_Work to be completed:_ Copy exactly the lines from the first line of the records below through the line containing "Here is the", including both, and nothing else.

(Stored items)
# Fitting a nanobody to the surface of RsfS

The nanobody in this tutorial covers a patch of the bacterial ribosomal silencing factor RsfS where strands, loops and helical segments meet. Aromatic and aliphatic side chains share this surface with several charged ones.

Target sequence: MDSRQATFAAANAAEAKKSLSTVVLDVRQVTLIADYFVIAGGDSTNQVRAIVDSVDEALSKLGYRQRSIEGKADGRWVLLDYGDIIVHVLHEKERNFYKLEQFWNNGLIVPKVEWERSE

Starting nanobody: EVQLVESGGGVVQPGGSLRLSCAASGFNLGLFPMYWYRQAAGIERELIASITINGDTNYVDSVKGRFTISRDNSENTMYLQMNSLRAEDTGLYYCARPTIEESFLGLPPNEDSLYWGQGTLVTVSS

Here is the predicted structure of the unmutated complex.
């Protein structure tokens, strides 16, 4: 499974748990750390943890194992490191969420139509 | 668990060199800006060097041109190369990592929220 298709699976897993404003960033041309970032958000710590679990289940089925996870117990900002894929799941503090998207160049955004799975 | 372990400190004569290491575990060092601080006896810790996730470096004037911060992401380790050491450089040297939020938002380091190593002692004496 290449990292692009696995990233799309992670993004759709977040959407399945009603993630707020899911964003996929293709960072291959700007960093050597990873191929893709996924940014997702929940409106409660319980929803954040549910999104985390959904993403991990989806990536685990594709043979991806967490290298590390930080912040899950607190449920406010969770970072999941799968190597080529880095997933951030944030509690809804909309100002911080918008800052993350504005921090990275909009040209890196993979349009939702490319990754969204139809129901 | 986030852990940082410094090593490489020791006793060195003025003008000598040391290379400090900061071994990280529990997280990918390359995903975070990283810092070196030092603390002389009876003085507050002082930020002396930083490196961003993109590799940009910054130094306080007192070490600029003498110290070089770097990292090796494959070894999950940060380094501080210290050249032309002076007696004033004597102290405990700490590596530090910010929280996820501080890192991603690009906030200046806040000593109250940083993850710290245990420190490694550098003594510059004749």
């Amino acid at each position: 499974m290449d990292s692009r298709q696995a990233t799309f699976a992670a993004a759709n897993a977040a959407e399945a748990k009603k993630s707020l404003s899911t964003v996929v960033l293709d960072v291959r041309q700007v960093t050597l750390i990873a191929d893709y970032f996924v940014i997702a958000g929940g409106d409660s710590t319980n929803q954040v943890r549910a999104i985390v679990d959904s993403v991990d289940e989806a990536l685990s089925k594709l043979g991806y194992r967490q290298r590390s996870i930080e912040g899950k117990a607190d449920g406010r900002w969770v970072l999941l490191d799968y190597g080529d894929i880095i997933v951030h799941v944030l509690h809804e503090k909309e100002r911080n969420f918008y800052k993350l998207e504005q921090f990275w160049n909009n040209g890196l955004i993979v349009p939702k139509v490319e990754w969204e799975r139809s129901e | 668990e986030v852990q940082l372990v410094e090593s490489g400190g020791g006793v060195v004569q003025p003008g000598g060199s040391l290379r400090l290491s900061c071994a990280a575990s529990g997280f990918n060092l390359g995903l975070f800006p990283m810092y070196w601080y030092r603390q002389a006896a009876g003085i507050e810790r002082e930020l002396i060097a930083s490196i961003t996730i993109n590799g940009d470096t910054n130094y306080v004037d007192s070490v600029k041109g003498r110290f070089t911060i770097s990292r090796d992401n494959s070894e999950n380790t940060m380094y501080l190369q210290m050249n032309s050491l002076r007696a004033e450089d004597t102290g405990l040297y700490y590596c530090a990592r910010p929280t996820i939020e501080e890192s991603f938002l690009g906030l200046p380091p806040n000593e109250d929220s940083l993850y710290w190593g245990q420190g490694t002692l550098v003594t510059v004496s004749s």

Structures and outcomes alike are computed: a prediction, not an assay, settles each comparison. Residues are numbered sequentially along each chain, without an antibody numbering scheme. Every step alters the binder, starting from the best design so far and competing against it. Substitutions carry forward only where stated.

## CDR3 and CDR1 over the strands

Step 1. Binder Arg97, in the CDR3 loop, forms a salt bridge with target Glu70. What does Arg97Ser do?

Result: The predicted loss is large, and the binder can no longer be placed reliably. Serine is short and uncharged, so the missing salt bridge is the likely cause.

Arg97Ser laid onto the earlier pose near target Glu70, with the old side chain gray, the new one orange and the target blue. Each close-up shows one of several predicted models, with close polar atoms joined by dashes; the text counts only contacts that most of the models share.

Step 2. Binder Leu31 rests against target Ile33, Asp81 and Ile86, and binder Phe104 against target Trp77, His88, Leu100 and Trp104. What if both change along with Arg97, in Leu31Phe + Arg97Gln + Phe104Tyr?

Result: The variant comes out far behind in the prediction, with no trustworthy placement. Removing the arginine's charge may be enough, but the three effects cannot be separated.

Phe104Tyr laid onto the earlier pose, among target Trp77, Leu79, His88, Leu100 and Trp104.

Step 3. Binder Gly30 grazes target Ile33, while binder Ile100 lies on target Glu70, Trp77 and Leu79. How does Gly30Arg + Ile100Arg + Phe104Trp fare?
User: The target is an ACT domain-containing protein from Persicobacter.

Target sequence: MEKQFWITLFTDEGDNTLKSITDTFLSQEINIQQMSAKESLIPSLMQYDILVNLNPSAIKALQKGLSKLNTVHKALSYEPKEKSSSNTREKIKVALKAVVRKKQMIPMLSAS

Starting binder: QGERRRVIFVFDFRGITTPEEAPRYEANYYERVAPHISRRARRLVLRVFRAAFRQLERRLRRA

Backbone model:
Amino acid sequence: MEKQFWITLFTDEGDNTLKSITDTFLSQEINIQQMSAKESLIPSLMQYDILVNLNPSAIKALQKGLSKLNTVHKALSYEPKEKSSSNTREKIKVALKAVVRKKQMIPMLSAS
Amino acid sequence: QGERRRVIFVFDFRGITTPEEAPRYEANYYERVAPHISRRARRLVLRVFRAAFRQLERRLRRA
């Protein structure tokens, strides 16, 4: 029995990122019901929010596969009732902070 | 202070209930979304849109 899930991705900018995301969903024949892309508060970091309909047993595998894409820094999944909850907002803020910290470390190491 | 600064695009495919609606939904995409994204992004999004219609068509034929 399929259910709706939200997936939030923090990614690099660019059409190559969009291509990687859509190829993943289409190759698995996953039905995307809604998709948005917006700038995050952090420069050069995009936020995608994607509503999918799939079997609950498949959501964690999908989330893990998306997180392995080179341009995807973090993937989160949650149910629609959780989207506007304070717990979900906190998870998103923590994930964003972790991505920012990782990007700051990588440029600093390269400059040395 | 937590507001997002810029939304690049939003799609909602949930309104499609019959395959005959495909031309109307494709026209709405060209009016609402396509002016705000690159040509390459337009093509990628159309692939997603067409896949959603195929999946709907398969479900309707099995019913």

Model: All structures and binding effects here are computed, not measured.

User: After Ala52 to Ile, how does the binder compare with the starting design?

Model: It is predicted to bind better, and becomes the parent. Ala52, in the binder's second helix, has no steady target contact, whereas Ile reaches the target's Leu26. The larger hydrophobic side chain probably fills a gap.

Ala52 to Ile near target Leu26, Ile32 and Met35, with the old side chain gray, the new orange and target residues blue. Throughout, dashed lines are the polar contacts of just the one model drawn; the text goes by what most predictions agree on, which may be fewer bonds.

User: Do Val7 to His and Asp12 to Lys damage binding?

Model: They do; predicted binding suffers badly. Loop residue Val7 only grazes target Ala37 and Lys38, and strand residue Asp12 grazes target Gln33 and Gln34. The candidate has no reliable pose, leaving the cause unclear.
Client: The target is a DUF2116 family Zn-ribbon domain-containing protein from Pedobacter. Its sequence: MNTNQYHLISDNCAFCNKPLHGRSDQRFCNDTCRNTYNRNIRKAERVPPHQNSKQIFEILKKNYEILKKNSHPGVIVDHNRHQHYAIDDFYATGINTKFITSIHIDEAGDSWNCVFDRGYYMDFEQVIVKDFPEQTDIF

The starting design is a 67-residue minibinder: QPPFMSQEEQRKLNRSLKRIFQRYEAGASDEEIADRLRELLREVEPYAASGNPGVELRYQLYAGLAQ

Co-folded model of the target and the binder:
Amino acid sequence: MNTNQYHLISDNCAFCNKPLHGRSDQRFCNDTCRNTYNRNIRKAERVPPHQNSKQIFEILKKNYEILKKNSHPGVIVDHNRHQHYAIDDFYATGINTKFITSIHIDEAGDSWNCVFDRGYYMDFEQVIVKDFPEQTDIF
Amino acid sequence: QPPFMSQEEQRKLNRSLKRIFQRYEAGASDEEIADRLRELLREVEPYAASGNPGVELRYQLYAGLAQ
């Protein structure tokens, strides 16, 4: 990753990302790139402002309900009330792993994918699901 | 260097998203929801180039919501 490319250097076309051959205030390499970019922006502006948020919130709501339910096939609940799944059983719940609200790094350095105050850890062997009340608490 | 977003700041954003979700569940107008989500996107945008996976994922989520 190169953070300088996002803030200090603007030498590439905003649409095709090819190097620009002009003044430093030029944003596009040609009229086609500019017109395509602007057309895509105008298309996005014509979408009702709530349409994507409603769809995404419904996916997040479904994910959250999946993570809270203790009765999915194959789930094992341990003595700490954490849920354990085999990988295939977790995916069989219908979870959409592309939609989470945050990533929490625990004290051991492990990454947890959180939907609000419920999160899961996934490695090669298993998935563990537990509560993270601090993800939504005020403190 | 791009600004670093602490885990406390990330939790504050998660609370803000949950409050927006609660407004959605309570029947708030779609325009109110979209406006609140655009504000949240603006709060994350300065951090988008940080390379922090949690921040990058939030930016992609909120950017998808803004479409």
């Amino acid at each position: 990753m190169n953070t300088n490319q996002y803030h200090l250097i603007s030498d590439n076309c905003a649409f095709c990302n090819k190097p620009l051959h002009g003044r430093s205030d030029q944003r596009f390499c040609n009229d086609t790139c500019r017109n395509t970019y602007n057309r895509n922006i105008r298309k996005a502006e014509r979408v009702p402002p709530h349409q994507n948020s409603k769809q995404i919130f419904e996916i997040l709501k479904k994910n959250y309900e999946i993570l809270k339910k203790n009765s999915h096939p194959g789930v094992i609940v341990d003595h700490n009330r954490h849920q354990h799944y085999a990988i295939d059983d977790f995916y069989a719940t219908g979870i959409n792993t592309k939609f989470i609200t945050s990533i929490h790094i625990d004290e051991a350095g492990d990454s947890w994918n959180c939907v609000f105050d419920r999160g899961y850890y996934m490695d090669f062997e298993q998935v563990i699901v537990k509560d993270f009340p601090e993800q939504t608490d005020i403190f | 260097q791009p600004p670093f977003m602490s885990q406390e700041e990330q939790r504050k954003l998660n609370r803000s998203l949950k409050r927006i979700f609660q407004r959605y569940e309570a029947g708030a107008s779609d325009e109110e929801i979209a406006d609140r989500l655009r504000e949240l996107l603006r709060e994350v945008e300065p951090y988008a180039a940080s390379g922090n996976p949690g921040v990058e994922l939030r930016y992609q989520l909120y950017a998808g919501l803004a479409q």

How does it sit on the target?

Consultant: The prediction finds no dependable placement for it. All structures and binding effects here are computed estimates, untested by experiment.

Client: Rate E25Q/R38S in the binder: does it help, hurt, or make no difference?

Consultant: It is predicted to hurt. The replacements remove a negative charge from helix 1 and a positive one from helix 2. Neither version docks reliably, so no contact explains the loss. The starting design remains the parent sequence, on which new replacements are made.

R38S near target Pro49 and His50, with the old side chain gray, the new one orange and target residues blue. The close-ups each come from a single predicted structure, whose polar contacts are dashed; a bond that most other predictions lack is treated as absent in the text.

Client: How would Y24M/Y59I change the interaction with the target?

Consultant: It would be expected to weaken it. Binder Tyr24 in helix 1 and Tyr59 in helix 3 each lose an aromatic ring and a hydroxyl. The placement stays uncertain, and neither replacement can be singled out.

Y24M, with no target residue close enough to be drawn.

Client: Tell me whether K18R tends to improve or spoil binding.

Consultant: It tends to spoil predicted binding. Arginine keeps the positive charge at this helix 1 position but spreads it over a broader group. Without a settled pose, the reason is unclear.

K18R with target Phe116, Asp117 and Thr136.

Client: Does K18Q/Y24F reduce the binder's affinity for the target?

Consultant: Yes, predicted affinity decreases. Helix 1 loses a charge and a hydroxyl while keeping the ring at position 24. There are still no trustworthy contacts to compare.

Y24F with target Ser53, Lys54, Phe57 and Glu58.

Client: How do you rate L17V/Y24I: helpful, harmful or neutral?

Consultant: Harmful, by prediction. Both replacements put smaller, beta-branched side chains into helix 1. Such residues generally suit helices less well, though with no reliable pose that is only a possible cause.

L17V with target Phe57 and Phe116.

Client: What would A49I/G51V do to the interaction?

_Solution to the problem:_
# Fitting a nanobody to the surface of RsfS

The nanobody in this tutorial covers a patch of the bacterial ribosomal silencing factor RsfS where strands, loops and helical segments meet. Aromatic and aliphatic side chains share this surface with several charged ones.

Target sequence: MDSRQATFAAANAAEAKKSLSTVVLDVRQVTLIADYFVIAGGDSTNQVRAIVDSVDEALSKLGYRQRSIEGKADGRWVLLDYGDIIVHVLHEKERNFYKLEQFWNNGLIVPKVEWERSE

Starting nanobody: EVQLVESGGGVVQPGGSLRLSCAASGFNLGLFPMYWYRQAAGIERELIASITINGDTNYVDSVKGRFTISRDNSENTMYLQMNSLRAEDTGLYYCARPTIEESFLGLPPNEDSLYWGQGTLVTVSS

Here is the predicted structure of the unmutated complex.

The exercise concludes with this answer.